# RECORDS FOR PROCESSING

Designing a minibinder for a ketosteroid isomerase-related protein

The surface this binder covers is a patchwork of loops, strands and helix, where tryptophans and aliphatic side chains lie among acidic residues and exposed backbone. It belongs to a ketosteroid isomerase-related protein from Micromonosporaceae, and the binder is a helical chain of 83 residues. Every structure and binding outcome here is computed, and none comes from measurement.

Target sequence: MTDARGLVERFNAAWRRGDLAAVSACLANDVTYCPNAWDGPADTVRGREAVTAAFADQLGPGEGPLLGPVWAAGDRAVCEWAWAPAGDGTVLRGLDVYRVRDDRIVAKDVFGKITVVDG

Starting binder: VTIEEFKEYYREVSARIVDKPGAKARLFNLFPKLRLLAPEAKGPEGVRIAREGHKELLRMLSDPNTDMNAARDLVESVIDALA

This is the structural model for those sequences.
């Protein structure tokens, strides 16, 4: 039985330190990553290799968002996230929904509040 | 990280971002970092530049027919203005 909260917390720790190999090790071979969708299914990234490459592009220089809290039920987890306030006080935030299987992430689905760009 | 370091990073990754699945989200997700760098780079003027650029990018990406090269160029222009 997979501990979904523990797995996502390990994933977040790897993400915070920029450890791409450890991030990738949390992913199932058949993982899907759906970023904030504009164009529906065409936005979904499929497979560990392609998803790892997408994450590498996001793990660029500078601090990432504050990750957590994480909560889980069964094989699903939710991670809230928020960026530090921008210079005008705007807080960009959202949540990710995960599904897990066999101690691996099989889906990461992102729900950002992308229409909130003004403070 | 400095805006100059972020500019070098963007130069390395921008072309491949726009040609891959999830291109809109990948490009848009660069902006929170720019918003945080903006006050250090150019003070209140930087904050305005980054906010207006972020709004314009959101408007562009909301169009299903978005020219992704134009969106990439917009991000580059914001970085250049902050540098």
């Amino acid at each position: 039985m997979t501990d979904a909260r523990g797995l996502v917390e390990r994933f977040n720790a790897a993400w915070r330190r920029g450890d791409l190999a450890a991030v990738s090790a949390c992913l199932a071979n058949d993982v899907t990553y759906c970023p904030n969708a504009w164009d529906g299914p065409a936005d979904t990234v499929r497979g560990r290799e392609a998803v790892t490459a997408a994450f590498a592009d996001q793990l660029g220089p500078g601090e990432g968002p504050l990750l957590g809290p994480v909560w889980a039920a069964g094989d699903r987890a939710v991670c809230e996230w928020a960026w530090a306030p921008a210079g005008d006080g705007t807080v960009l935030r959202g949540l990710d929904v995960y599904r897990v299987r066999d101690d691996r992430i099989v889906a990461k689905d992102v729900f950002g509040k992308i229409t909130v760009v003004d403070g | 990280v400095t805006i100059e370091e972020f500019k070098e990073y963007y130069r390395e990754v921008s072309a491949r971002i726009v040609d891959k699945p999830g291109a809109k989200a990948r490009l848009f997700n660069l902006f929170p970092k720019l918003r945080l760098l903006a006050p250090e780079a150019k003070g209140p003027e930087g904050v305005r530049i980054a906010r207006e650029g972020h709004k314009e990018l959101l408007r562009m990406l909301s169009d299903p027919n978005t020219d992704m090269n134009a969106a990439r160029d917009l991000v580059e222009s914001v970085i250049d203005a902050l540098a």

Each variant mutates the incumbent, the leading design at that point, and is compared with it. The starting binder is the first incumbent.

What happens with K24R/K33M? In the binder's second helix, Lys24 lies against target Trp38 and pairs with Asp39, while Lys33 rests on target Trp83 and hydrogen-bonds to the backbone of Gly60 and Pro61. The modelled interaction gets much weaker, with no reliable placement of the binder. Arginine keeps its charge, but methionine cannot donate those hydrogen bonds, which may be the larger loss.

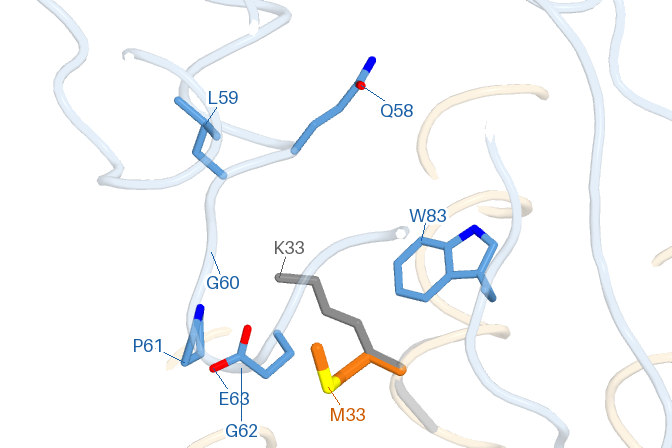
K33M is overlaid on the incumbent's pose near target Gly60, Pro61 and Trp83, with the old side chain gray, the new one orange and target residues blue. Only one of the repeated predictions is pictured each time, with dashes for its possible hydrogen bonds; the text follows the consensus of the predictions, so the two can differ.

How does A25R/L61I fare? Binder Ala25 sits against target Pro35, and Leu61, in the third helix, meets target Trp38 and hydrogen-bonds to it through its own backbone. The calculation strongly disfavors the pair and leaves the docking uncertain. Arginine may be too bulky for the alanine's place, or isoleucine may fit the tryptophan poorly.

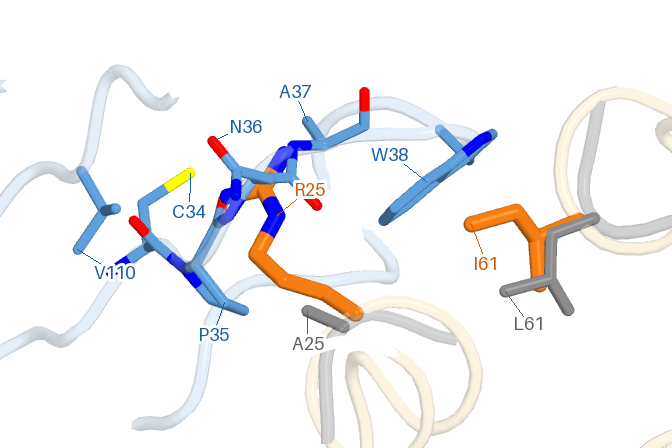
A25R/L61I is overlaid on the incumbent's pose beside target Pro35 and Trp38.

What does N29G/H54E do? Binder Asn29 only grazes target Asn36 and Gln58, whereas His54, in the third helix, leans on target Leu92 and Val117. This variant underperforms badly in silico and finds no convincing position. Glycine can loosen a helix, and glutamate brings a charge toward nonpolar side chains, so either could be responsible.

# WHAT TO WORK ON
Only the lines from the one with "A25R/L61I is overlaid" to the end of the listing are wanted. Print them exactly, keeping both ends.

# RESPONSE
A25R/L61I is overlaid on the incumbent's pose beside target Pro35 and Trp38.

What does N29G/H54E do? Binder Asn29 only grazes target Asn36 and Gln58, whereas His54, in the third helix, leans on target Leu92 and Val117. This variant underperforms badly in silico and finds no convincing position. Glycine can loosen a helix, and glutamate brings a charge toward nonpolar side chains, so either could be responsible.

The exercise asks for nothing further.